The 16-kiometer (10-mile) long extension to Line 4 was supposed to be running at full tilt in time for South America's first Olympics, which begin on Aug. 5 and run until Aug. 21. Yet, the delayed opening now scheduled for Aug. 1 is not a setback, Goulart said.
"This is a small adjustment and you can't call it a delay," he told Reuters. "I am guaranteeing operational security at the start of Line 4's operation. No one opens a line at full capacity."
Initially, only Olympic officials, ticket holders and others connected with the official event will be permitted to use the line connecting the populous South Zone of Copacabana and Ipanema to the neighbourhood where the main cluster of events will take place.
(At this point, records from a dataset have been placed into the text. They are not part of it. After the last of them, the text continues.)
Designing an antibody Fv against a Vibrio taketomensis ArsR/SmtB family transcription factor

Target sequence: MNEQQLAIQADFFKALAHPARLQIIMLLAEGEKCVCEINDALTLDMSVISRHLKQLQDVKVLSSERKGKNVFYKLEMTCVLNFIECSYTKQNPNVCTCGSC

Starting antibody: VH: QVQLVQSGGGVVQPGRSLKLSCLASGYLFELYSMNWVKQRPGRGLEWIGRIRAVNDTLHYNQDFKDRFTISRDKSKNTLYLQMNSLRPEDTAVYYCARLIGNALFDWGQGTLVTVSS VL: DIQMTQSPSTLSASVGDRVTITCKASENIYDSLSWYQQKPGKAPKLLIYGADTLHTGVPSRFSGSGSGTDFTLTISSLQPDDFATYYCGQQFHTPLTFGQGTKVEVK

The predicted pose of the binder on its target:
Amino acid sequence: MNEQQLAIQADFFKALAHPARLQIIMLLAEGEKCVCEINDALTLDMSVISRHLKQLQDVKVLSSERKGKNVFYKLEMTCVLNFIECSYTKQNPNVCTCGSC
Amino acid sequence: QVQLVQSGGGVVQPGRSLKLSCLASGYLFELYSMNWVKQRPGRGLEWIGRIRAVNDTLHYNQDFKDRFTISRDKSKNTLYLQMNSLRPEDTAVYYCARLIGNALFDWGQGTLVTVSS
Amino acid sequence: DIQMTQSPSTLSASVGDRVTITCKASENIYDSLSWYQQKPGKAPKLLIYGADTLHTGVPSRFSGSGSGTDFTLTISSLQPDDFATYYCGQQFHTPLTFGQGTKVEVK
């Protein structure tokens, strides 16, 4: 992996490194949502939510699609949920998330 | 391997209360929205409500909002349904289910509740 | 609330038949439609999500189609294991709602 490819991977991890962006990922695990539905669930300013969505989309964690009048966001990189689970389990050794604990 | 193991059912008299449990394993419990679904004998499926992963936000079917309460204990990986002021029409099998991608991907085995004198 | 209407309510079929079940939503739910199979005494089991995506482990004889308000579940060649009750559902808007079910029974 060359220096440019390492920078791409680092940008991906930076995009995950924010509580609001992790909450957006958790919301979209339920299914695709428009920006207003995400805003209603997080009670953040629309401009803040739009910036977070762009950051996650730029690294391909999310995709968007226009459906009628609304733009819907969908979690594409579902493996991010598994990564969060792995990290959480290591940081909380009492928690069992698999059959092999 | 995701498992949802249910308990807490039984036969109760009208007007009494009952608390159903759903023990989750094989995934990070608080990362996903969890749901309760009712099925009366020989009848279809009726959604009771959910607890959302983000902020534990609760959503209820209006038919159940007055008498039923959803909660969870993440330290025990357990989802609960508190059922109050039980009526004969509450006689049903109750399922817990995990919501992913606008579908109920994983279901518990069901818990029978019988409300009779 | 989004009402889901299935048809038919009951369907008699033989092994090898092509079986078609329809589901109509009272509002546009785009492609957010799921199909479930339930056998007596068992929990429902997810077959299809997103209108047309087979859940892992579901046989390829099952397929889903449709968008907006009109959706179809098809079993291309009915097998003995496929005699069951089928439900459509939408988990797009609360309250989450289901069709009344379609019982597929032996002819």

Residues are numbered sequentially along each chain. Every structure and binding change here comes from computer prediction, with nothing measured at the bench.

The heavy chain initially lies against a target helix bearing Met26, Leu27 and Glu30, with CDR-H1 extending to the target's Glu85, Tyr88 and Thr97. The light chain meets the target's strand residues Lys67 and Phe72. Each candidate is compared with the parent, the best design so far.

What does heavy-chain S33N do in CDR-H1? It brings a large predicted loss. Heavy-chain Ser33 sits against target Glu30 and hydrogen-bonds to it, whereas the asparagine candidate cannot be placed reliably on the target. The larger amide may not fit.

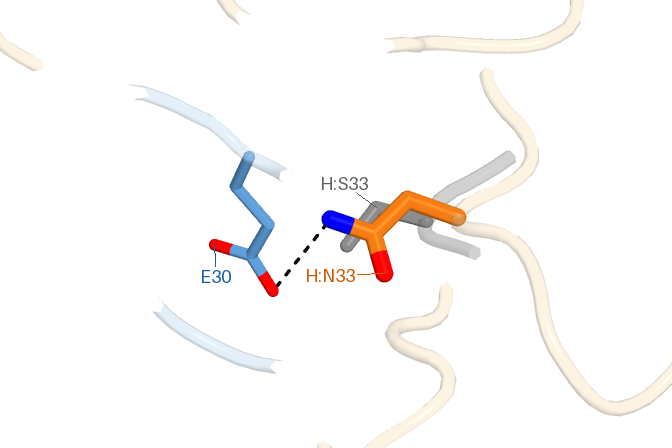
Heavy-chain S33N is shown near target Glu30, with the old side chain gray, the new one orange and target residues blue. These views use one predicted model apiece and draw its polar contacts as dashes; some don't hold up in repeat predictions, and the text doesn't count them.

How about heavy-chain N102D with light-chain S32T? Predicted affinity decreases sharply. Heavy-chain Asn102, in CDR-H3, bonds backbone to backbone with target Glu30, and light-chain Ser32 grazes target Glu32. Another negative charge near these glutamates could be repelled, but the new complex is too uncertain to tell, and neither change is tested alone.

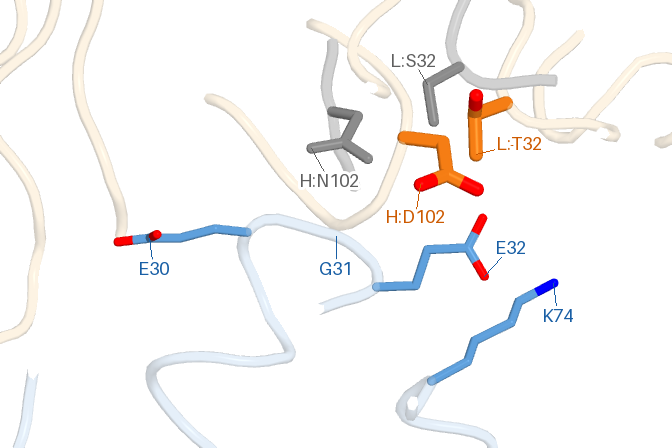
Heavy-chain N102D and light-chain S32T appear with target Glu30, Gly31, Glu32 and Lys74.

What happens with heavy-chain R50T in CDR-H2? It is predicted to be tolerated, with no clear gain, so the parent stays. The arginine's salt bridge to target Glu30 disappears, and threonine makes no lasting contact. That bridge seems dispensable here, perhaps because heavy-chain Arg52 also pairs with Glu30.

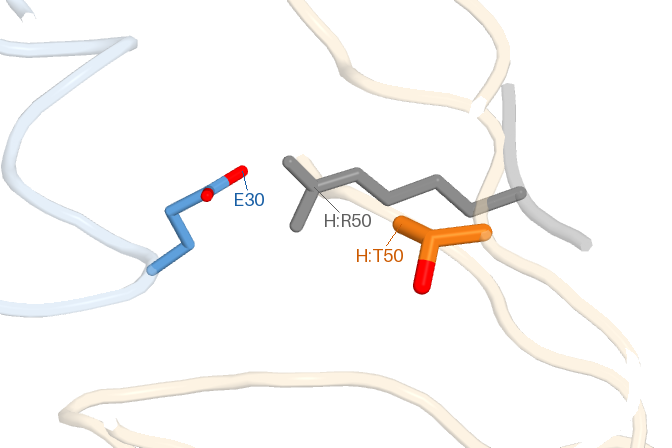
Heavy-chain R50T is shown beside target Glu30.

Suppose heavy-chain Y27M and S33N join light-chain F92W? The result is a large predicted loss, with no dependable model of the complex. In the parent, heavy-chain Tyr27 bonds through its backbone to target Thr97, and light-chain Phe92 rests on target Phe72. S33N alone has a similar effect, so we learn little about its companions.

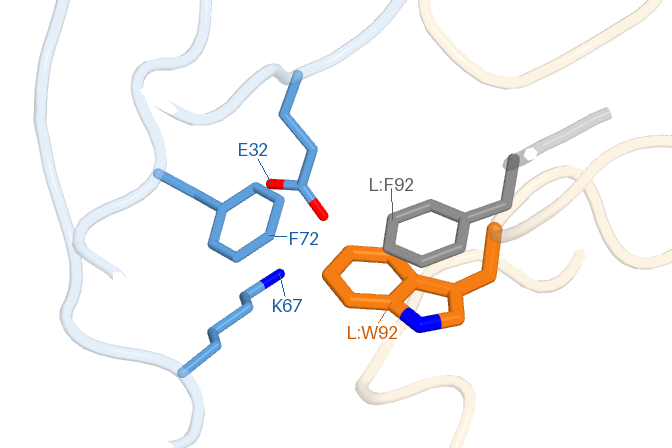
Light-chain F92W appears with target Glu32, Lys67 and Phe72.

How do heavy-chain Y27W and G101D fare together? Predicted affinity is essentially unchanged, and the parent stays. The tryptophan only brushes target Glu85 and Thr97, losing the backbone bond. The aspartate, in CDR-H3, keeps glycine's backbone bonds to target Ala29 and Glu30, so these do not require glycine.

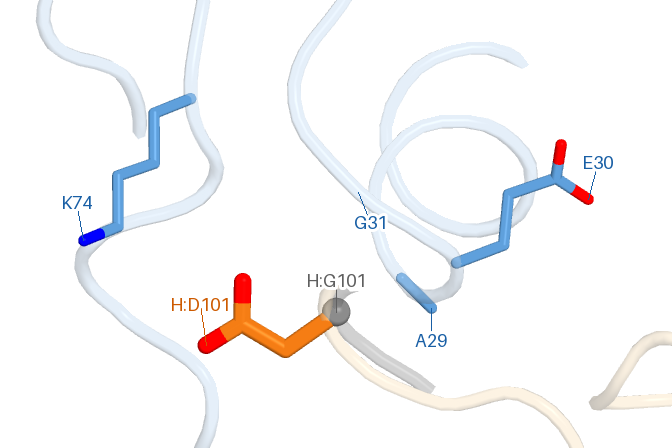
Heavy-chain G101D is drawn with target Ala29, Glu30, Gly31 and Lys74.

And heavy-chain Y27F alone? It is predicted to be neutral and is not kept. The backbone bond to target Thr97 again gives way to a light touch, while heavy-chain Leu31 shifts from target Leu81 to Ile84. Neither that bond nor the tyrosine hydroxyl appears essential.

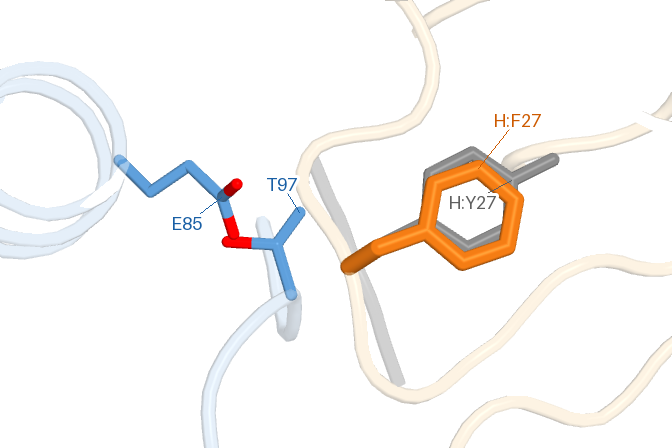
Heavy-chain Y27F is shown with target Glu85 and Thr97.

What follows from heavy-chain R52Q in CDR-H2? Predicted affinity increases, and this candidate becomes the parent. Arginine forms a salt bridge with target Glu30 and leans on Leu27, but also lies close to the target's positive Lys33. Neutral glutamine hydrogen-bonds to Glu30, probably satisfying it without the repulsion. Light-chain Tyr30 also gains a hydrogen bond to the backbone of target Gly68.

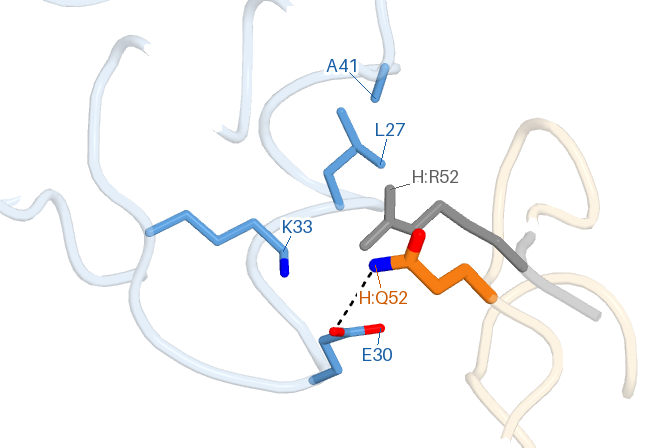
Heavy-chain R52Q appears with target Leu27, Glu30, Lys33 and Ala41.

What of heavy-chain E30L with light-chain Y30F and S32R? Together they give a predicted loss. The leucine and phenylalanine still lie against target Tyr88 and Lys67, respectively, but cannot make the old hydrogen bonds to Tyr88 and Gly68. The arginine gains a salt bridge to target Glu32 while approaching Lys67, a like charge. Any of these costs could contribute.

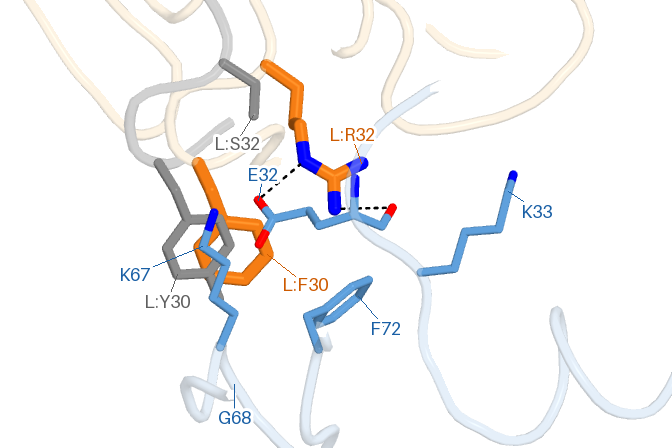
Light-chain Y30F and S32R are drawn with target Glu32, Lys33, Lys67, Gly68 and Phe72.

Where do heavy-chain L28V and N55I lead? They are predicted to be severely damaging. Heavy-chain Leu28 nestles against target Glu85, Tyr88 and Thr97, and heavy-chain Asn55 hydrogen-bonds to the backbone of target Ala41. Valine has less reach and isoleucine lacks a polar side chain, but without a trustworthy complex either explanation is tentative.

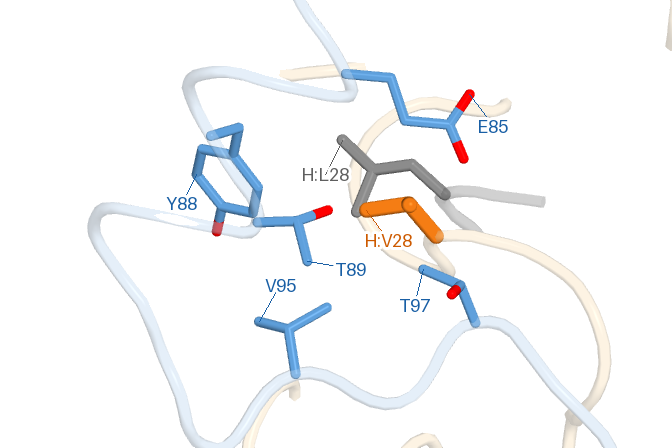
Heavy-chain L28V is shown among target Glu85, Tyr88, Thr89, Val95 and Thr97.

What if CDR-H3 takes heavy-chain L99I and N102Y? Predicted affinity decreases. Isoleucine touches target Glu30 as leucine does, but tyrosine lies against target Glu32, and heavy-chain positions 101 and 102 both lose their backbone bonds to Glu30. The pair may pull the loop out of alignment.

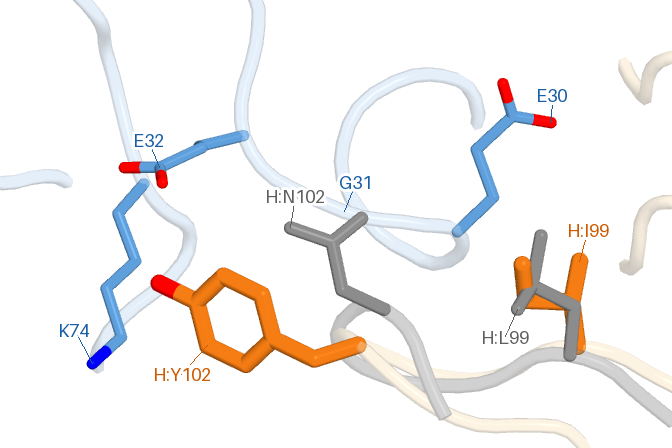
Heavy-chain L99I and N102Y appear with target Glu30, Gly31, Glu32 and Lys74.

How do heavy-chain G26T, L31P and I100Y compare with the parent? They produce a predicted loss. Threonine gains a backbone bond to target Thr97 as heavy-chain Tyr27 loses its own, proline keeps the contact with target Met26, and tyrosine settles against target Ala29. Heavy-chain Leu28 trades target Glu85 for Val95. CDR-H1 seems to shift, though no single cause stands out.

It will hopefully be open to the general public after September's Paraolympics, he said. Until then the new line will work at half capacity, or around 11,000 passengers per day, he said.
"We had a problem with financing and the chronogram was too tight but the metro will be delivered," Rio's governor Luiz Fernando Pezao added.
The metro line for the Olympics was one of the key infrastructure promises made by the city. But like the promise to reduce the amount of sewage in the water where sailing events will take place it is a promise that now will not be kept.
The announcement comes just weeks after part of another legacy project, a beachside cycle path, crashed into the sea killing two cyclists.
The delay is reminiscent of the 2014 World Cup that was also hosted by Brazil. Many of the stadiums were delivered late and several transportation projects were never built.